Why Manny Pacquiao’s defeat wasn’t that painful

For a nation obsessively in need of a hero, Manny’s defeat yesterday, had it occurred two or three years ago would have been catastrophic and irreversibly traumatic for us whose national psyche is too fragile it rests on one man’s ability to throw punches and draw blood from an opponent whose background is as sorry as ours.

The fewer number of Facebook status expressing dismay, hopelessness, and bitterness due to Manny’s loss to Bradley (at least on my page), compared to what I imagined it would be, had been glaring (at least for me). Have we become less sore of a loser? I have proofs to say that as a nation we still are.

Have the Filipinos become less interested in the legend of Manny? Have the Filipinos thought Manny has already become too moneyed they failed to see their hungry faces reflected in his?

Has his story gone too magically realistic it was rendered unbelievable and felt too scripted in a country were people  eat magic realism for breakfast, lunch, and dinner? Have we as a nation shifted our search for a hero to something else? Or have we realized we did not need a hero after all?

Have we thought maybe Manny is just too much of an outlier he can’t be a Filipino? Or has his career like the careers of our many local movie stars’, after having burst into a bright supernova, is now on a road to becoming nothing but a black hole, the star a has-been?

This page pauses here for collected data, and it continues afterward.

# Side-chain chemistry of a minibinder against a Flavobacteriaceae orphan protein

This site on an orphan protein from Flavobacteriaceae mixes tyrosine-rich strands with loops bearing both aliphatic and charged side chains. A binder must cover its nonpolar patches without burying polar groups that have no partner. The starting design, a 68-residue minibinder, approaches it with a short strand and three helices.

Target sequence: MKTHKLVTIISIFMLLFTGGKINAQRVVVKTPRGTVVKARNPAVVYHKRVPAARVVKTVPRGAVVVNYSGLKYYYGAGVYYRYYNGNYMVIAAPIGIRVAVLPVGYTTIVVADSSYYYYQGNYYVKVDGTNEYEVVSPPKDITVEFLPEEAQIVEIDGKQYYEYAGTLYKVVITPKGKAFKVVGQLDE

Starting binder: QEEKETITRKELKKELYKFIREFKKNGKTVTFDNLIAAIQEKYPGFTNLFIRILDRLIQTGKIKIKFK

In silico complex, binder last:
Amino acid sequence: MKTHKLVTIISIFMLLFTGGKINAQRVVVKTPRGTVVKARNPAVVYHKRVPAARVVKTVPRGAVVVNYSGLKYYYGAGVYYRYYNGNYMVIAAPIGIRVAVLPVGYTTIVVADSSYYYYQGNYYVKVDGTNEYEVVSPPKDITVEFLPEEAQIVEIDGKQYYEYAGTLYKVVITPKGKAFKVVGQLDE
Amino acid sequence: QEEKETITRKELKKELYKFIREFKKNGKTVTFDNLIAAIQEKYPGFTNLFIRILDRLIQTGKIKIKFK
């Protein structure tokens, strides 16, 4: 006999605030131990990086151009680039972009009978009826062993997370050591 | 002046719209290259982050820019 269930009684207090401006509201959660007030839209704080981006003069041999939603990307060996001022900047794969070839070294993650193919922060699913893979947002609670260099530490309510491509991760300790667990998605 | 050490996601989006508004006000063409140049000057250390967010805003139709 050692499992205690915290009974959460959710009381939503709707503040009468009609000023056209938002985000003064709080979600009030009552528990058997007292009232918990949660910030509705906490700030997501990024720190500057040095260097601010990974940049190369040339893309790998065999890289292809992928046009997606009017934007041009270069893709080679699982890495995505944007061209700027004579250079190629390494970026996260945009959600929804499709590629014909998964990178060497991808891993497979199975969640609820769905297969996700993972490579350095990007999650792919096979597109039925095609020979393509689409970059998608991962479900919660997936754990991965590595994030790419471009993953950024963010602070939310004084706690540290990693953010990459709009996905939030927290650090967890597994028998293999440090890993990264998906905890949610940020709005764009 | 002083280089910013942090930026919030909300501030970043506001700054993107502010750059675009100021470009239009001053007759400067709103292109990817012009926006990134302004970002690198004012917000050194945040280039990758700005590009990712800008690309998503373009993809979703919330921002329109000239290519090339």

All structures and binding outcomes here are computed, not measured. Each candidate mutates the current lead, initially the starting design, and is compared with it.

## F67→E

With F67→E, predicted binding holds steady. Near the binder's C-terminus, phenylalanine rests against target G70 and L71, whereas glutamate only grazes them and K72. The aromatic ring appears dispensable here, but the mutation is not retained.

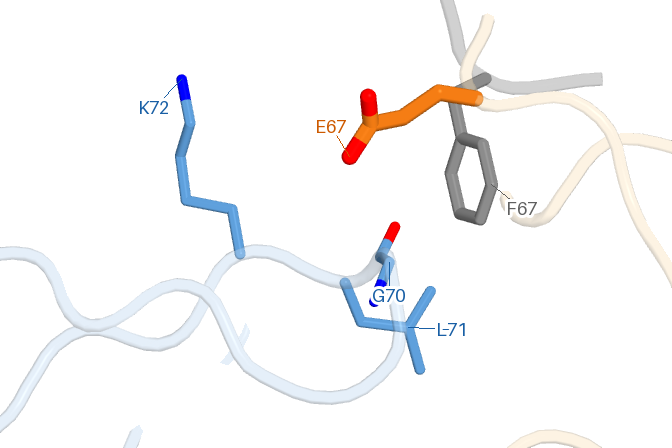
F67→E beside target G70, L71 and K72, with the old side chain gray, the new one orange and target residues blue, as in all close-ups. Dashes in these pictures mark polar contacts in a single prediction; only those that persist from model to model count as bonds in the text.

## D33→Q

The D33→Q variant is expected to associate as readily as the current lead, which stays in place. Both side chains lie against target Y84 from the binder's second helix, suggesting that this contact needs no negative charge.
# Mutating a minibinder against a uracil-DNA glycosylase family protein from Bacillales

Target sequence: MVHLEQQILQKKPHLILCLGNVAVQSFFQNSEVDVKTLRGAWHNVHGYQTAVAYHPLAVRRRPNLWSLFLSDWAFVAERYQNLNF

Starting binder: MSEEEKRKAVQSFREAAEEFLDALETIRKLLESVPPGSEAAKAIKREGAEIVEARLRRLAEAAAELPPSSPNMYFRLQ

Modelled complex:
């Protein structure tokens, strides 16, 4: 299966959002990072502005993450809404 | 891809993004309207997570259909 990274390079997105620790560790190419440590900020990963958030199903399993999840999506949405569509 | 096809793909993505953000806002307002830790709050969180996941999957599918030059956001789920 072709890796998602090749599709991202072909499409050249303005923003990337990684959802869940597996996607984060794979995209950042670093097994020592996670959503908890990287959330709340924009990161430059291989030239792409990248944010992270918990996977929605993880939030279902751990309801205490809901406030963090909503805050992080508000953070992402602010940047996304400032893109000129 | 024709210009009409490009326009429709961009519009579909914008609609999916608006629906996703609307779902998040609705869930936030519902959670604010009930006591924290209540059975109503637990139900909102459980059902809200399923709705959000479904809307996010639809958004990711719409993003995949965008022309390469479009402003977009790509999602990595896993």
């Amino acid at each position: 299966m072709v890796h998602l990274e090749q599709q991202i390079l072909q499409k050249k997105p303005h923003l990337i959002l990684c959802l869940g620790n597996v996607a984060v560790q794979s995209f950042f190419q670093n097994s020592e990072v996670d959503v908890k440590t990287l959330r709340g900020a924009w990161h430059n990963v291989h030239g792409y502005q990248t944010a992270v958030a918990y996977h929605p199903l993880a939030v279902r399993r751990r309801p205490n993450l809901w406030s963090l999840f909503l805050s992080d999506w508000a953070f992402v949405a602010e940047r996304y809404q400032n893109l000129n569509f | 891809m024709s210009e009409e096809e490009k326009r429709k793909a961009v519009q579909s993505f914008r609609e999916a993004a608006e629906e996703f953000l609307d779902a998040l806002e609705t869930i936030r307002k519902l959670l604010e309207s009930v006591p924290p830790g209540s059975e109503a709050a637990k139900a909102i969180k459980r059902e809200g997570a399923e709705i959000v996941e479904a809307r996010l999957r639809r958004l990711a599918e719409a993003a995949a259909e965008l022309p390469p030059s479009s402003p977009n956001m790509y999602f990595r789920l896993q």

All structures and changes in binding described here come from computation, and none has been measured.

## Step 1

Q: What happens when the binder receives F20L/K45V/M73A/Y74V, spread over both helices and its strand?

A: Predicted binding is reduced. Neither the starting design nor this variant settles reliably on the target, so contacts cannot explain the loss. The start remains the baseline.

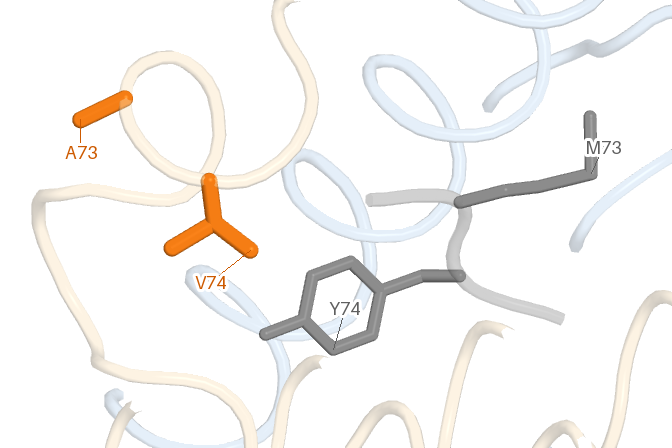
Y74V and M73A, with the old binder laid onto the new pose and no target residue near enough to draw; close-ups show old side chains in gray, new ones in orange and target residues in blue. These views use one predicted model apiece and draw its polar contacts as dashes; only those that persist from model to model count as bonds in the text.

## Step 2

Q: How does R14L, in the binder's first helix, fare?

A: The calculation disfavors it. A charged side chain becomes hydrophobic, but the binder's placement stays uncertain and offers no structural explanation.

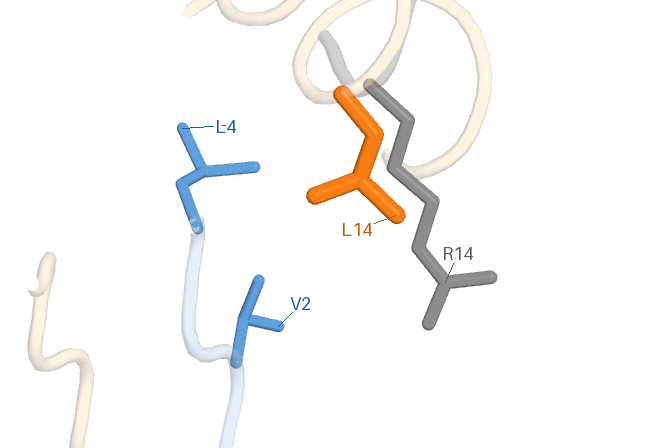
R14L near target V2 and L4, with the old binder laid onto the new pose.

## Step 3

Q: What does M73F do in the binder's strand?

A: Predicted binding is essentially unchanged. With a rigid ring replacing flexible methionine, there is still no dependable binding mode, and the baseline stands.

We seem to have cared less now because we realized it is not wise to gamble our national sanity on a champion who, vicissitude they call, will sooner or later face defeat, and that it is far wiser to gamble on our institutions, on our future together as one nation, on a shared belief that this nation is on its road to greatness.

Maybe having a hero was important. But as in all epics, it’s the members of the army who carry out and win the war.